As the nation takes a hard look at Republican vice presidential candidate Paul Ryan, people are starting to see what we in Wisconsin have known for some time: that the Janesville congressman is a well-dressed rehash of the policies the far right has been peddling for 30 years.

Nowhere is this more evident than Ryan's plans for Medicare, which would devastate health care for Wisconsin seniors.

Only days after Romney introduced Ryan as his running mate beside the USS Wisconsin, their campaign aired a new attack ad alleging -- falsely -- that President Obama's Affordable Care Act (ACA) "cuts" Medicare benefits by $716 billion.

In a reprise of Richard Nixon's "Big Lie" strategy, Romney, Ryan and their surrogates still repeated the false claim over and over again throughout the week.

As Ryan attempts to dismantle Medicare as we know it, he is trying to distract attention from his plan by falsely claiming that Obama is the one who is cutting Medicare. People in Wisconsin have not fallen for Ryan's illusion, and I expect voters across America won't either.

As has been widely reported, Ryan's budget plan, which Romney embraced with his choice of running mate, relies on the exact same $716 billion in Medicare savings that's included in Obama's health care law. (These savings, by the way, are generated by making Medicare more efficient, not by cutting benefits, as Ryan falsely suggests).

Obama uses the Medicare savings to make health care affordable for all Americans. Ryan, on the other hand, uses it to prop up a budget plan that replaces Medicare's guaranteed benefit with a voucher scheme that could raise health care costs on retirees in Wisconsin and across the country in future years by as much as $6,000 annually per beneficiary.

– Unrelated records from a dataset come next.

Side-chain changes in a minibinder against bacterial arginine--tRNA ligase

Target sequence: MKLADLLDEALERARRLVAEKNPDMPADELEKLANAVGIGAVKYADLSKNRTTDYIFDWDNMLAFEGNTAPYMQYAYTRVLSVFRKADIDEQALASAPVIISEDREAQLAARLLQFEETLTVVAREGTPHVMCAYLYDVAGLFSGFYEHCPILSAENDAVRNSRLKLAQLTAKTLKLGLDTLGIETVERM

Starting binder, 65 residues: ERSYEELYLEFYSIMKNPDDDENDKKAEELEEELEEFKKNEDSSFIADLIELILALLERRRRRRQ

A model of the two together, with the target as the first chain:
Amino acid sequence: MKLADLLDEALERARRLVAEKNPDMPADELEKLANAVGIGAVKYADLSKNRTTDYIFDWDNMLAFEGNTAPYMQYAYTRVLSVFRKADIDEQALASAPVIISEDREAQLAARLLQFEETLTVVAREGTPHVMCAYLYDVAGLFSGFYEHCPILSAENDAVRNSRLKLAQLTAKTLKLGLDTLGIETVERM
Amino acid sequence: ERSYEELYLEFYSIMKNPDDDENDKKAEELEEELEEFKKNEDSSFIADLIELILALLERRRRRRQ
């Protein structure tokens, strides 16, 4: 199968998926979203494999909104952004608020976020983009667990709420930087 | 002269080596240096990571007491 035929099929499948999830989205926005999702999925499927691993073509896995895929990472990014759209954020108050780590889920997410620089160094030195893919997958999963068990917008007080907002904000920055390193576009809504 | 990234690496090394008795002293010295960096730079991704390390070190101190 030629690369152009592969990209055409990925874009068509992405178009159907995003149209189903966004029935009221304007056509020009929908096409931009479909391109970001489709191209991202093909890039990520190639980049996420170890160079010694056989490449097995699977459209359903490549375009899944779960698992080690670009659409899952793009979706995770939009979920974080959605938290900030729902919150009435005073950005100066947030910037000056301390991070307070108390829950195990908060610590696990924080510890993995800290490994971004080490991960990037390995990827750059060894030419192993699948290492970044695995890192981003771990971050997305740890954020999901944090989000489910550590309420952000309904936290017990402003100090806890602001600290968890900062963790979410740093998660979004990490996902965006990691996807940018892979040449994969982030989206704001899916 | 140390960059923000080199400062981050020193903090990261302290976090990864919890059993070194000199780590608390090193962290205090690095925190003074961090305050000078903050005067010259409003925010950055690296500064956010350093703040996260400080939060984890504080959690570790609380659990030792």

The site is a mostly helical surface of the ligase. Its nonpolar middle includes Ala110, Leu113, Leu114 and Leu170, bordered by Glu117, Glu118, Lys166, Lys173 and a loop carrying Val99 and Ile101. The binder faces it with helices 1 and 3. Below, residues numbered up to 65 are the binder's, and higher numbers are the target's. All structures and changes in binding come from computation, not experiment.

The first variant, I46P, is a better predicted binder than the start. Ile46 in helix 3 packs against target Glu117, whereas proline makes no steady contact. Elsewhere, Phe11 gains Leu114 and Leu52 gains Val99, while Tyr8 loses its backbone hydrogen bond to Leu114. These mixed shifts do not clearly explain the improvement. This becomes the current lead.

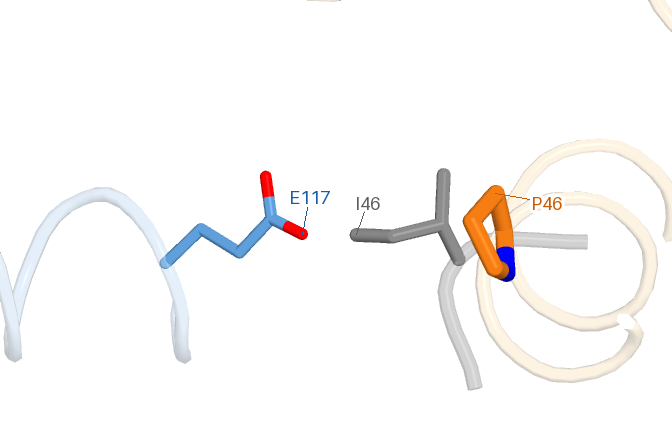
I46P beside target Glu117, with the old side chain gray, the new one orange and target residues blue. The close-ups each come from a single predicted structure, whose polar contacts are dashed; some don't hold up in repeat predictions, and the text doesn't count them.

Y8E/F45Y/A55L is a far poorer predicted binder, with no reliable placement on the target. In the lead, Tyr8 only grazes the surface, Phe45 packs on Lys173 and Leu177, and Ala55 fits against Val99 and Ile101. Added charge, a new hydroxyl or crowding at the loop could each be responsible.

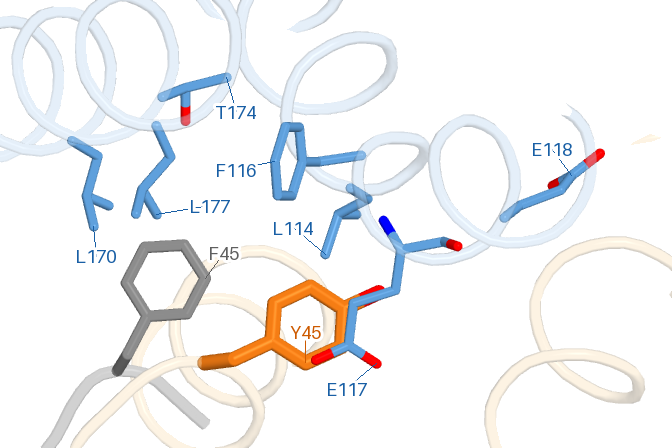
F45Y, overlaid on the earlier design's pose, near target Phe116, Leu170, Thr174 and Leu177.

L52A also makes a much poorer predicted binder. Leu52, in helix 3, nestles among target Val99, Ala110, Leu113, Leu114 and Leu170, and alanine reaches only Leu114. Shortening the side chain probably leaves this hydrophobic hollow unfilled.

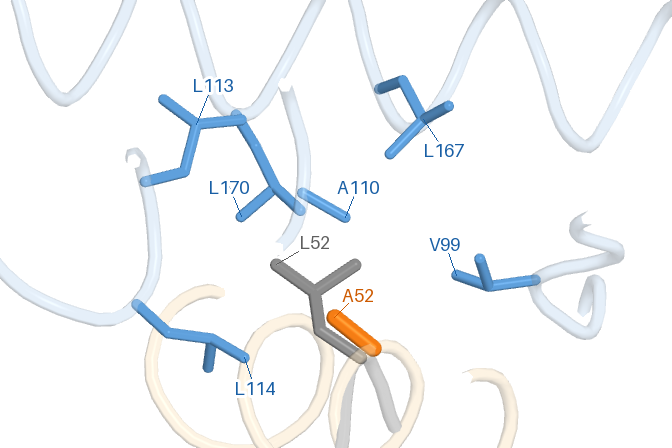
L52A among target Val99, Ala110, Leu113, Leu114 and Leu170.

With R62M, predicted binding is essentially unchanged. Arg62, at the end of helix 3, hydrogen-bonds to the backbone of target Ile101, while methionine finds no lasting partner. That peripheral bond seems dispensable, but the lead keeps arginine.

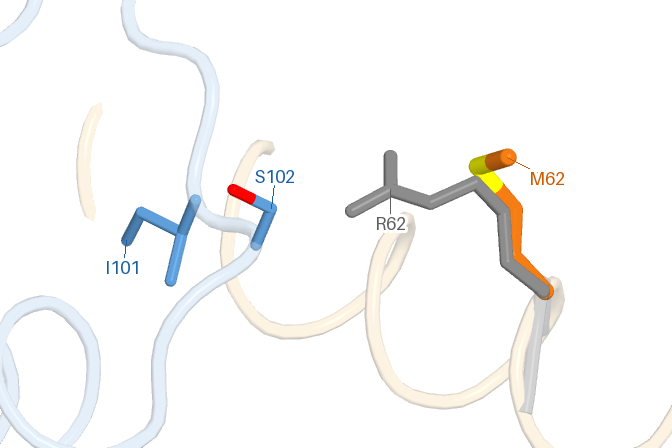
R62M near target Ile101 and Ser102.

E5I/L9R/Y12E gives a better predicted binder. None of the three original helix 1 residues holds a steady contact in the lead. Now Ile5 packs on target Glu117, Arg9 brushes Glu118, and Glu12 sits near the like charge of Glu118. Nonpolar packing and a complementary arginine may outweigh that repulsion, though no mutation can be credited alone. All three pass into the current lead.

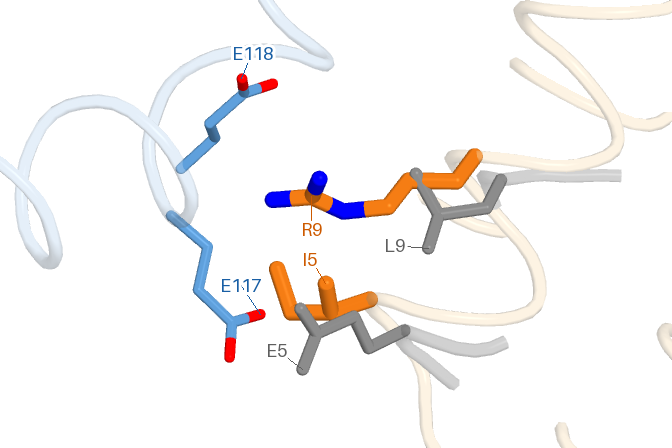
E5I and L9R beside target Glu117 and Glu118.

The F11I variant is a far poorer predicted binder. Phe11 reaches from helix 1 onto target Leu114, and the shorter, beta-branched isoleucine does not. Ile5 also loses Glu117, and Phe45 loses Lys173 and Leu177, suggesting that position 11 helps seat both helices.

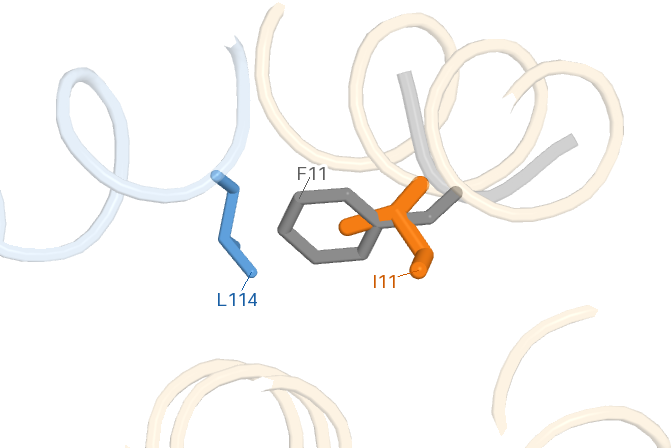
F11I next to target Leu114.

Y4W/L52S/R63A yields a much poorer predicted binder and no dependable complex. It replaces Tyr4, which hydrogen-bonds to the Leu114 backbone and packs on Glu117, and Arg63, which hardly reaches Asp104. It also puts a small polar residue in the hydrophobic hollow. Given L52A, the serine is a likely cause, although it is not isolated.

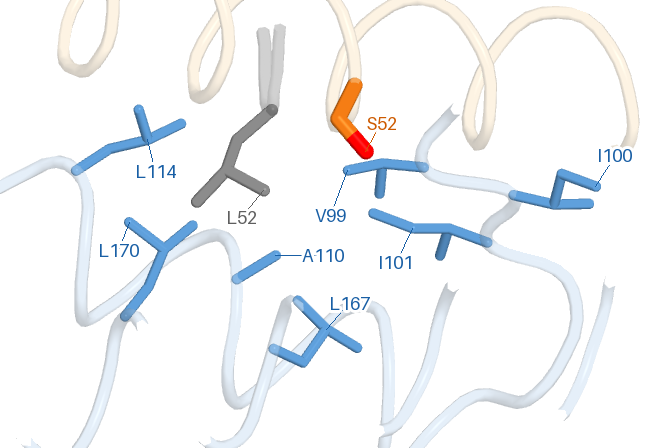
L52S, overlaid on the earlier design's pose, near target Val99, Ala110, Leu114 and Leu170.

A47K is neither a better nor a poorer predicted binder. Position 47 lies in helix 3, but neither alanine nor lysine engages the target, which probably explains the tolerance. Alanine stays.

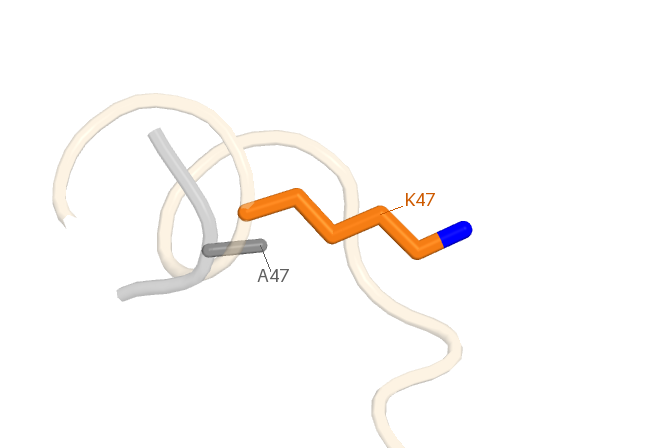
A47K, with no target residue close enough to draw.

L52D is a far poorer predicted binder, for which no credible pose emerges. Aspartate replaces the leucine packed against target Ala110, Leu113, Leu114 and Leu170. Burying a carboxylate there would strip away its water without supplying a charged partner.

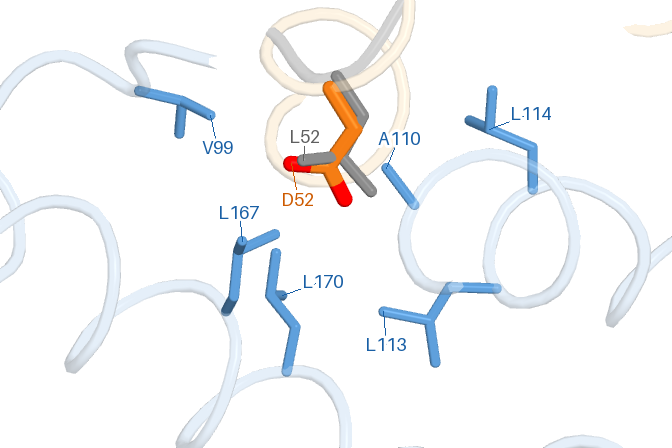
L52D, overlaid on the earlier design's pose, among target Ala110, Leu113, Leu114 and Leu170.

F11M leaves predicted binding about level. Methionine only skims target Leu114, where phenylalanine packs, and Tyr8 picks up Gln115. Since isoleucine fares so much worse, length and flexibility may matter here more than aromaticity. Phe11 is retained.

Ryan's plan also slashes health care for low-income families, cuts taxes for the wealthy and still runs a deficit of around two and a half trillion dollars.

By repealing the ACA, Ryan reopens the Medicare Part D "doughnut hole" and takes away improved prescription drug benefits that have already saved Wisconsin seniors over $72.5 million on their medicines. And he ends no-cost annual check-ups, cancer screenings, colonoscopies and other preventive services that over 648,000 Wisconsin seniors benefited from last year.

Of course, having a Wisconsin Republican mislead the public about the national health reform law is nothing new. Earlier this year, Governor Scott Walker in a Washington Post opinion piece misrepresented the findings of a leading national health care economist to wrongly suggest that the law would "devastate" Wisconsin.

And while PolitiFact predictably found Walker's claim to be false, many people, including those who disagree with him, had expected more honesty from Paul Ryan as a vice-presidential candidate. So far he's disappointing us.

And outside the most conservative voters, Wisconsin will not warm to Romney just because Ryan is on the ticket.